6. Right Shift (>>):
[Operation Rule] Shifts the binary bits to the right, filling high bits with 0.[Example Program]
// Shift all binary bits of a to the right by 1 bit
int a = 10; // 1010
int b = a >> 1; // 0101 (5)
int b = a >> 2; // 0010 (2) (rounding down)
[Application Cases]Quickly divide by powers of 2: n >> m is equivalent to n / pow(2, m).[Note] The right shift operation for signed numbers may cause sign extension issues, which need to be particularly noted.
int a = -8; // Binary: 1111...1111000 (32 bits)
int b = a >> 1; // Binary: 1111...1111100 (-4) // Fill 1 on the left instead of 0
Three
Classic Cases of Bitwise Operations
Example 1: Count the number of 1s in binary:
# include <bits/stdc++.h>
using namespace std;
int count_1(int n) {
// Count the number of 1s in binary
int cnt = 0; // Declare counting variable cnt
while (n) { // Continue counting as long as n is not 0
cnt++; // Increment counter by 1 each loop
n &= (n - 1); // Remove the lowest bit of 1
}
return cnt; // Return count result
}
int main() {
int n;
cin >> n;
cout << count_1(n) << endl;
return 0;
}
Manually calculate, and it is easy to understand the counting algorithm.
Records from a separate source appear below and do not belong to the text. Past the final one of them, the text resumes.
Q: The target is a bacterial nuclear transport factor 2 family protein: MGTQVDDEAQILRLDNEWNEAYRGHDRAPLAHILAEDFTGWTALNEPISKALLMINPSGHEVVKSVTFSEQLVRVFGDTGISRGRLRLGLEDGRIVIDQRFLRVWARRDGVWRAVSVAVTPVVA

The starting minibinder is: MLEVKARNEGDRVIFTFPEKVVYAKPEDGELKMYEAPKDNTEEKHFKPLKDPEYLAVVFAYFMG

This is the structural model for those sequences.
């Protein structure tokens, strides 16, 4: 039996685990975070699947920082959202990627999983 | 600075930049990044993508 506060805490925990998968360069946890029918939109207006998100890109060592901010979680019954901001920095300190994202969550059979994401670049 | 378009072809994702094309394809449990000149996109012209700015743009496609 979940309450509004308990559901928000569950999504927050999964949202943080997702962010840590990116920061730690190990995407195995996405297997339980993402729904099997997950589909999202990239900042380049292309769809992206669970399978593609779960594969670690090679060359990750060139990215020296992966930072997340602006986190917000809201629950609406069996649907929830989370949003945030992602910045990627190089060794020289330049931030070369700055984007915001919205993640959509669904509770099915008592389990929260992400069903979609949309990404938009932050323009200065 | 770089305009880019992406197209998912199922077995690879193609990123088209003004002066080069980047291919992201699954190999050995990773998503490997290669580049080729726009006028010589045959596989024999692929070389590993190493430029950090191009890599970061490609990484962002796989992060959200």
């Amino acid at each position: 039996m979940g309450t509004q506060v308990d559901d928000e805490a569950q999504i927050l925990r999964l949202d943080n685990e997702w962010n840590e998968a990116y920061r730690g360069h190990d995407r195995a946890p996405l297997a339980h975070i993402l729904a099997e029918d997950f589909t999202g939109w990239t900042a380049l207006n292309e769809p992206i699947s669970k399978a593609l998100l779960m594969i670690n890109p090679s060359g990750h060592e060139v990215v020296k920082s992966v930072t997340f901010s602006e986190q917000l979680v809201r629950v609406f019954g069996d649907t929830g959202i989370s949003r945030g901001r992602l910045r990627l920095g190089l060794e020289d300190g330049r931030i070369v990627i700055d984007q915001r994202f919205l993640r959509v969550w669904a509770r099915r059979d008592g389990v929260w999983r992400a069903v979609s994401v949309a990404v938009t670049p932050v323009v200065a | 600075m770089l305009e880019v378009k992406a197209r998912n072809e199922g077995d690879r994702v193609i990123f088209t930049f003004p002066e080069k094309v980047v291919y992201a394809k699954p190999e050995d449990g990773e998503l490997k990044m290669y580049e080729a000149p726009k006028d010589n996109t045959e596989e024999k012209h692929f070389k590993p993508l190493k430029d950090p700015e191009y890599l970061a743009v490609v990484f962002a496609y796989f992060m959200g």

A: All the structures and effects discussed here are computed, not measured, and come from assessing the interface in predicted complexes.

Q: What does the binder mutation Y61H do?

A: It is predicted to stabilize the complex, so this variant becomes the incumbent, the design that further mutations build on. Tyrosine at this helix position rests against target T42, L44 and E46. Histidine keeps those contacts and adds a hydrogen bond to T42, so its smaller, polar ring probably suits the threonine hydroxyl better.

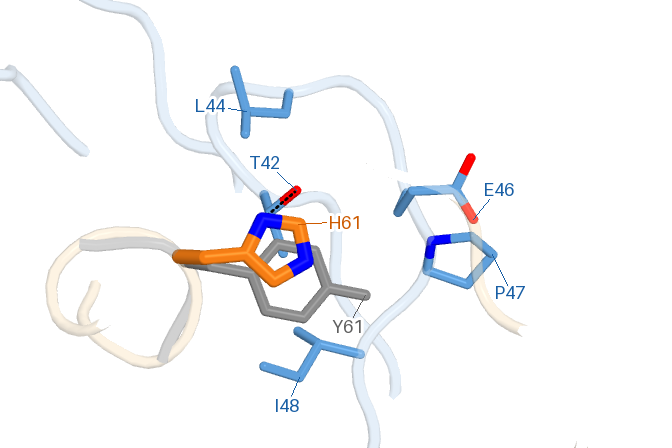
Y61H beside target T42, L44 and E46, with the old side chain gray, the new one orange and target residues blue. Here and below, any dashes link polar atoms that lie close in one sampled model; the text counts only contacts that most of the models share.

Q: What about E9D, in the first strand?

Example 2: Determine if a positive integer is a power of 2:
# include <bits/stdc++.h>
using namespace std;
// Determine if a positive integer is a power of 2
bool isPowerOfTwo(int n) {
return (n > 0) && ((n & (n-1)) == 0);
}
int main() {
int n;
cin >> n;
cout << isPowerOfTwo(n) << endl;
return 0;
}
Observe the characteristics of the binary representation of powers of 2, which makes it easy to determine.
Example 3: Swap the values of two variables:
# include <bits/stdc++.h>
using namespace std;
// Swap the values of two variables
void jiao_huan(int &a, int &b) {
a ^= b;
b ^= a;
a ^= b;
return ;
}
int main() {
int a, b;
cin >> a >> b;
jiao_huan(a, b); // Swap the values of a and b
cout << a << " " << b << endl;
return 0;
}
Write it down on paper, calculate the example, and understand the commutative and associative properties of XOR operations.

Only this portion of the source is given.